- **The records**
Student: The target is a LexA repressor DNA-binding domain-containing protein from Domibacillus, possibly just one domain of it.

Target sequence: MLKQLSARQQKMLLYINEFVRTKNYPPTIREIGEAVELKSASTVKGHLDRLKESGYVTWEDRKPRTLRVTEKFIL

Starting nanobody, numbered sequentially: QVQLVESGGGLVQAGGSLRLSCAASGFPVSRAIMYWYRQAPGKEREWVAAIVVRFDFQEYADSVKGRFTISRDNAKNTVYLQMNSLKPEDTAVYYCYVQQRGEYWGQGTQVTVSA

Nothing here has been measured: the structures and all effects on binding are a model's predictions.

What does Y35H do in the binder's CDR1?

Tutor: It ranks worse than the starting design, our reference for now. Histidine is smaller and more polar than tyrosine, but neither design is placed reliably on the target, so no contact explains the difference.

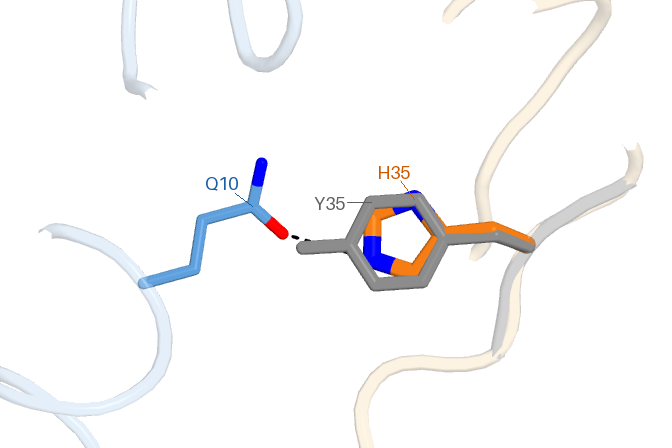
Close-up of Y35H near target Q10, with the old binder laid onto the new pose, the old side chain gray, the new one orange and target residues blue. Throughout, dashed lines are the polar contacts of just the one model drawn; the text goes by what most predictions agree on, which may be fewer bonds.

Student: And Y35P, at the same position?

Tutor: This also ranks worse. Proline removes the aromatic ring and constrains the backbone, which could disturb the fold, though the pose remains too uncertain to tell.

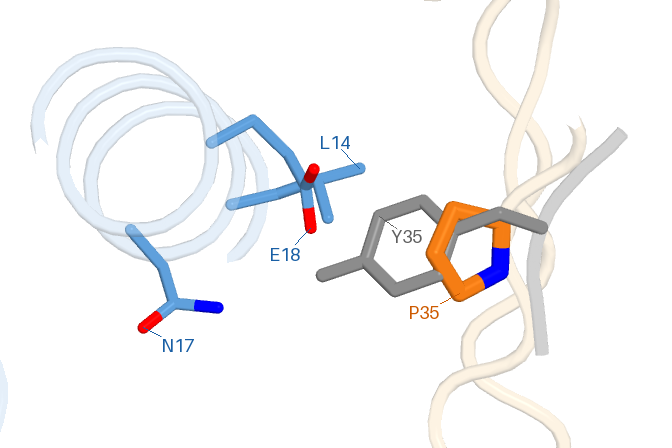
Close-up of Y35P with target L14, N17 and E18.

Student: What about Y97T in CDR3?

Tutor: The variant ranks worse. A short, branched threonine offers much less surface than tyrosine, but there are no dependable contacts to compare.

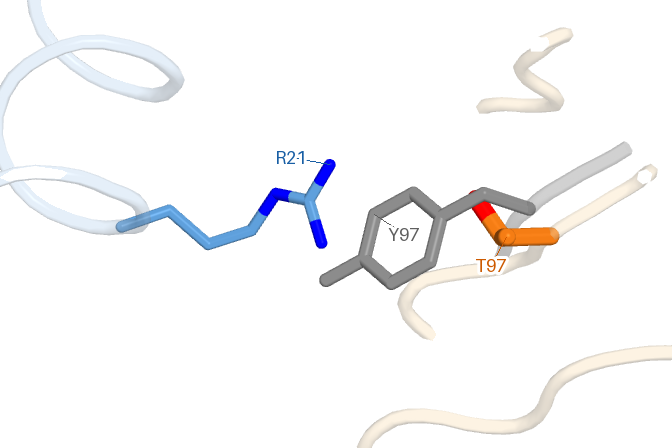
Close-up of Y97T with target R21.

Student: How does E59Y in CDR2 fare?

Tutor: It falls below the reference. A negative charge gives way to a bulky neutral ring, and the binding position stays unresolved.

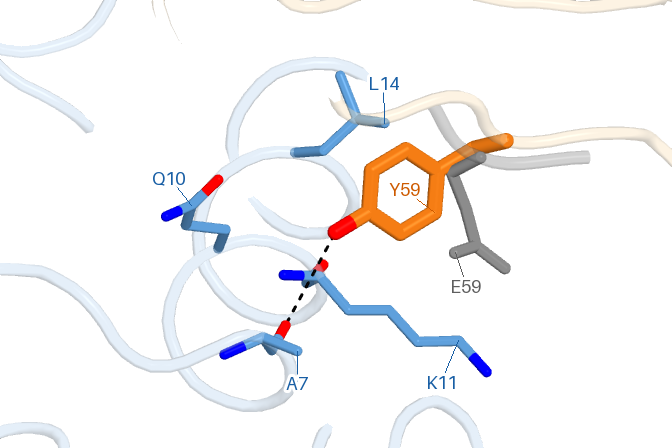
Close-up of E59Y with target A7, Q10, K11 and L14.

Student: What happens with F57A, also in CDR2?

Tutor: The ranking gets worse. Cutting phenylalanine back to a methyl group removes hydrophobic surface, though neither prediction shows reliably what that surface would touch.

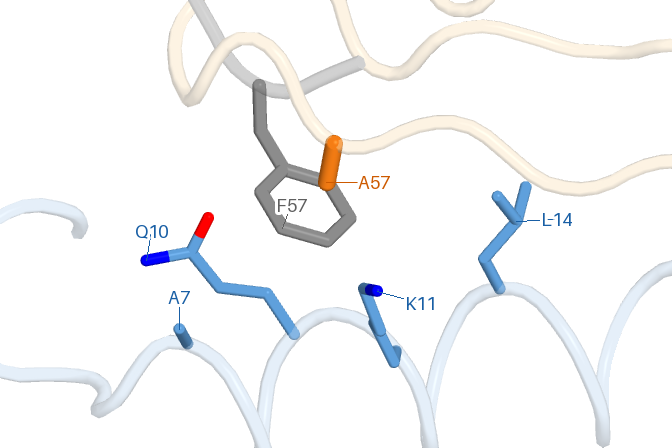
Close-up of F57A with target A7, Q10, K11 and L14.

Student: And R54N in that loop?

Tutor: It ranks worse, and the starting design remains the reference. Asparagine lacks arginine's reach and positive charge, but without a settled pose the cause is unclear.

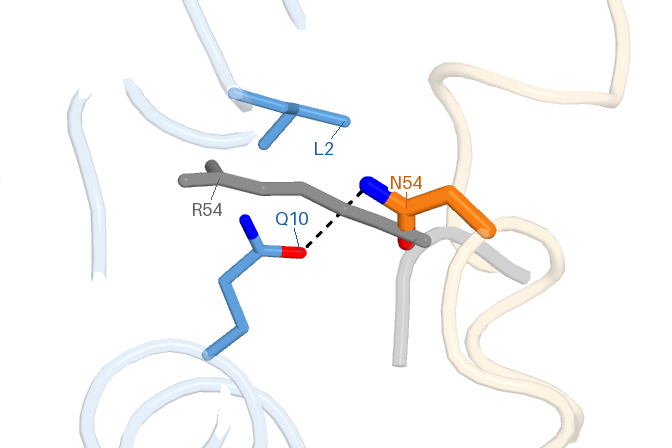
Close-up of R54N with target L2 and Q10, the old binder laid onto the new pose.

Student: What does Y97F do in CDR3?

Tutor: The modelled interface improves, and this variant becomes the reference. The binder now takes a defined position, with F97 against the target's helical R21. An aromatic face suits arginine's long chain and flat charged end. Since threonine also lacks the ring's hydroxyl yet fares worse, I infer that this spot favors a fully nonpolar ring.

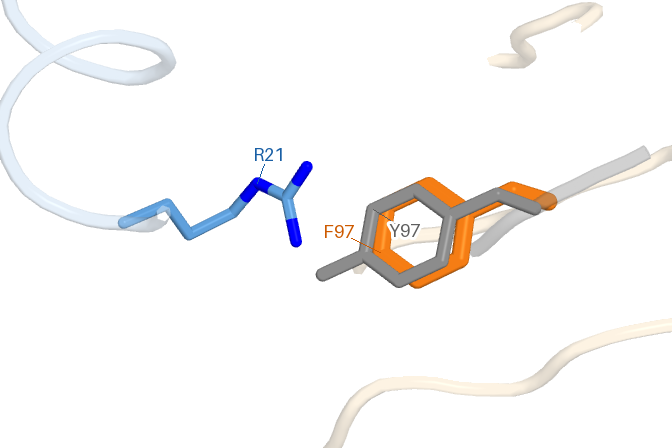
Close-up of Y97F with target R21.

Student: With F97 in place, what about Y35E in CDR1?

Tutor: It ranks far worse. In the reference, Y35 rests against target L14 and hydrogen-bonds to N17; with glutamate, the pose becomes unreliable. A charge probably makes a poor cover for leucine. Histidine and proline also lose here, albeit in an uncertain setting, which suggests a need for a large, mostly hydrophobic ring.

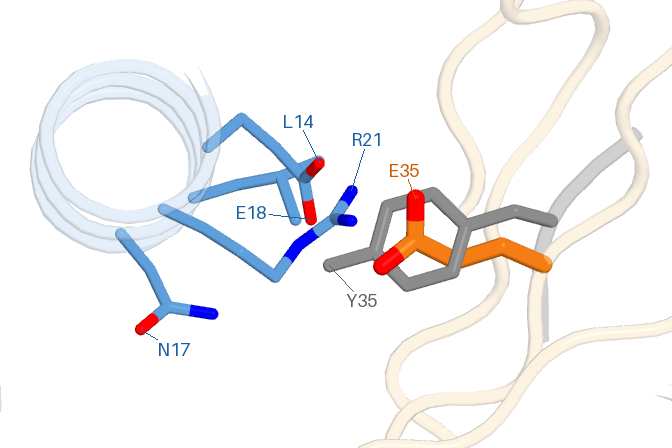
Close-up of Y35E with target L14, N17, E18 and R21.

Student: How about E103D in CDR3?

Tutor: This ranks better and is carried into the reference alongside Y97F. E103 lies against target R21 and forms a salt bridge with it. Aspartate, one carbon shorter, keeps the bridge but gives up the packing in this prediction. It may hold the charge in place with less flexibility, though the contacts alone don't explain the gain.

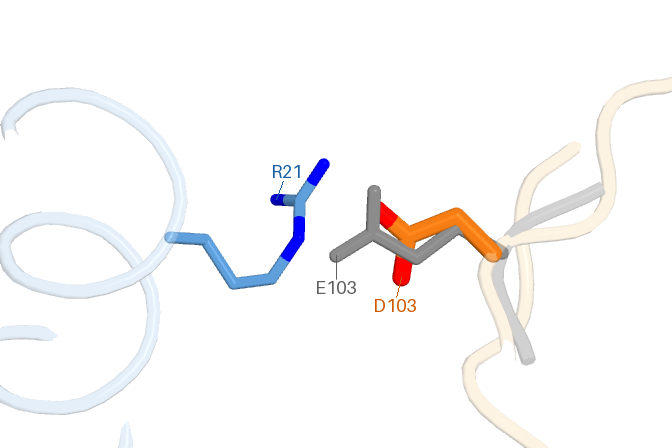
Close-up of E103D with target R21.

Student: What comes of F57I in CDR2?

- **Instructions for the task**
Of all the entries above, output exactly the lines between the one holding "Nothing here has" and the one holding "Tutor: It ranks worse than", inclusive.

- **Worked solution**
Nothing here has been measured: the structures and all effects on binding are a model's predictions.

What does Y35H do in the binder's CDR1?

Tutor: It ranks worse than the starting design, our reference for now. Histidine is smaller and more polar than tyrosine, but neither design is placed reliably on the target, so no contact explains the difference.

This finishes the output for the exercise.